## Exercise aim
Return, from the listing below, every line that includes "ring".

## Supplied records
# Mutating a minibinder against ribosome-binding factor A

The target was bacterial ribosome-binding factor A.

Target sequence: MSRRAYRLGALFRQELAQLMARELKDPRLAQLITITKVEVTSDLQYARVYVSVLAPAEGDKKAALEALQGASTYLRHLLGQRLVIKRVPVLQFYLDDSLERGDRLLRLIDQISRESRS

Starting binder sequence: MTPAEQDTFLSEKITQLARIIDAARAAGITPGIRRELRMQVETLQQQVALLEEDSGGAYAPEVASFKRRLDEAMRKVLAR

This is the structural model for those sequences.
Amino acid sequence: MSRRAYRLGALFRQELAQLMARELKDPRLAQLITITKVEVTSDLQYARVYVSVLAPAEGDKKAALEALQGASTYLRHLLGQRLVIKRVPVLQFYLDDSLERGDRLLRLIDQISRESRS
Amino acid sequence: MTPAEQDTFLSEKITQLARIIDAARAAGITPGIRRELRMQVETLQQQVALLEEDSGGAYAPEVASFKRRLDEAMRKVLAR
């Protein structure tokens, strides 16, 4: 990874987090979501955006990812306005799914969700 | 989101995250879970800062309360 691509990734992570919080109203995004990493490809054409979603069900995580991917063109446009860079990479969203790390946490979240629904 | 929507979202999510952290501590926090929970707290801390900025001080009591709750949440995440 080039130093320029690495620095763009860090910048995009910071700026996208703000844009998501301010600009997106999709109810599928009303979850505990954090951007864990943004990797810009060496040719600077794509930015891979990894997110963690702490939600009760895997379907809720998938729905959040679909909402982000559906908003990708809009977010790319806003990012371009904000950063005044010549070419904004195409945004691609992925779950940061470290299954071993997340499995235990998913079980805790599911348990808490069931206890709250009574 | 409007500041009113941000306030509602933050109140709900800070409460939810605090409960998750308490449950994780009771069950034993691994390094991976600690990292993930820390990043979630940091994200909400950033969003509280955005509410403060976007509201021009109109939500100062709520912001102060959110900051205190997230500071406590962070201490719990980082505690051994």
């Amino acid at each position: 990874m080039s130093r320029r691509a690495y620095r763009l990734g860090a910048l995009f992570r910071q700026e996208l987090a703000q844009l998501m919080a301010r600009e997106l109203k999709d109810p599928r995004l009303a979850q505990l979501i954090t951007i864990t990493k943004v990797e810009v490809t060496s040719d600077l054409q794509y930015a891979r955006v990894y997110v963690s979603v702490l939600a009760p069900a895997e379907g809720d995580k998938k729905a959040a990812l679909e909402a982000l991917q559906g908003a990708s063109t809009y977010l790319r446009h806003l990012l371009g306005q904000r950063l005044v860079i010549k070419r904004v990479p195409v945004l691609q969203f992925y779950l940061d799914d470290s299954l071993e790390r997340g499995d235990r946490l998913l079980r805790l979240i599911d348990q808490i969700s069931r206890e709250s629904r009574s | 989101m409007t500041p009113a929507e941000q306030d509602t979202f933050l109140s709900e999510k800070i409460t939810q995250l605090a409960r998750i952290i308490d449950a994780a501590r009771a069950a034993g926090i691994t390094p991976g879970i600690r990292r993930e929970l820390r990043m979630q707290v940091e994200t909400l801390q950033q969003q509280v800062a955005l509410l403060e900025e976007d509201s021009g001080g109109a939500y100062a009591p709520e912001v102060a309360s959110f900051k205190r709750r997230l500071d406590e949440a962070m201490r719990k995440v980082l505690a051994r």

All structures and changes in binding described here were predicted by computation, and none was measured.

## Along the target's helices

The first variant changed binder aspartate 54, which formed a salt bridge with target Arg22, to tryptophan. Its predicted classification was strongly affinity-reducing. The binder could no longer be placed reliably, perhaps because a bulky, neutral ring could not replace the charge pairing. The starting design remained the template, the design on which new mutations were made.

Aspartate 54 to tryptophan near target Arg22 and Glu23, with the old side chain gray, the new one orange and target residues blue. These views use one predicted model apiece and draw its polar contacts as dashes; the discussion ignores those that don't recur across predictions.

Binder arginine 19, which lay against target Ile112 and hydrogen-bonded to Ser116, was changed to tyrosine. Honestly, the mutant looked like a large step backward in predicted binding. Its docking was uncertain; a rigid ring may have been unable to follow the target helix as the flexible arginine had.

## Written solution
The first variant changed binder aspartate 54, which formed a salt bridge with target Arg22, to tryptophan. Its predicted classification was strongly affinity-reducing. The binder could no longer be placed reliably, perhaps because a bulky, neutral ring could not replace the charge pairing. The starting design remained the template, the design on which new mutations were made.
Binder arginine 19, which lay against target Ile112 and hydrogen-bonded to Ser116, was changed to tyrosine. Honestly, the mutant looked like a large step backward in predicted binding. Its docking was uncertain; a rigid ring may have been unable to follow the target helix as the flexible arginine had.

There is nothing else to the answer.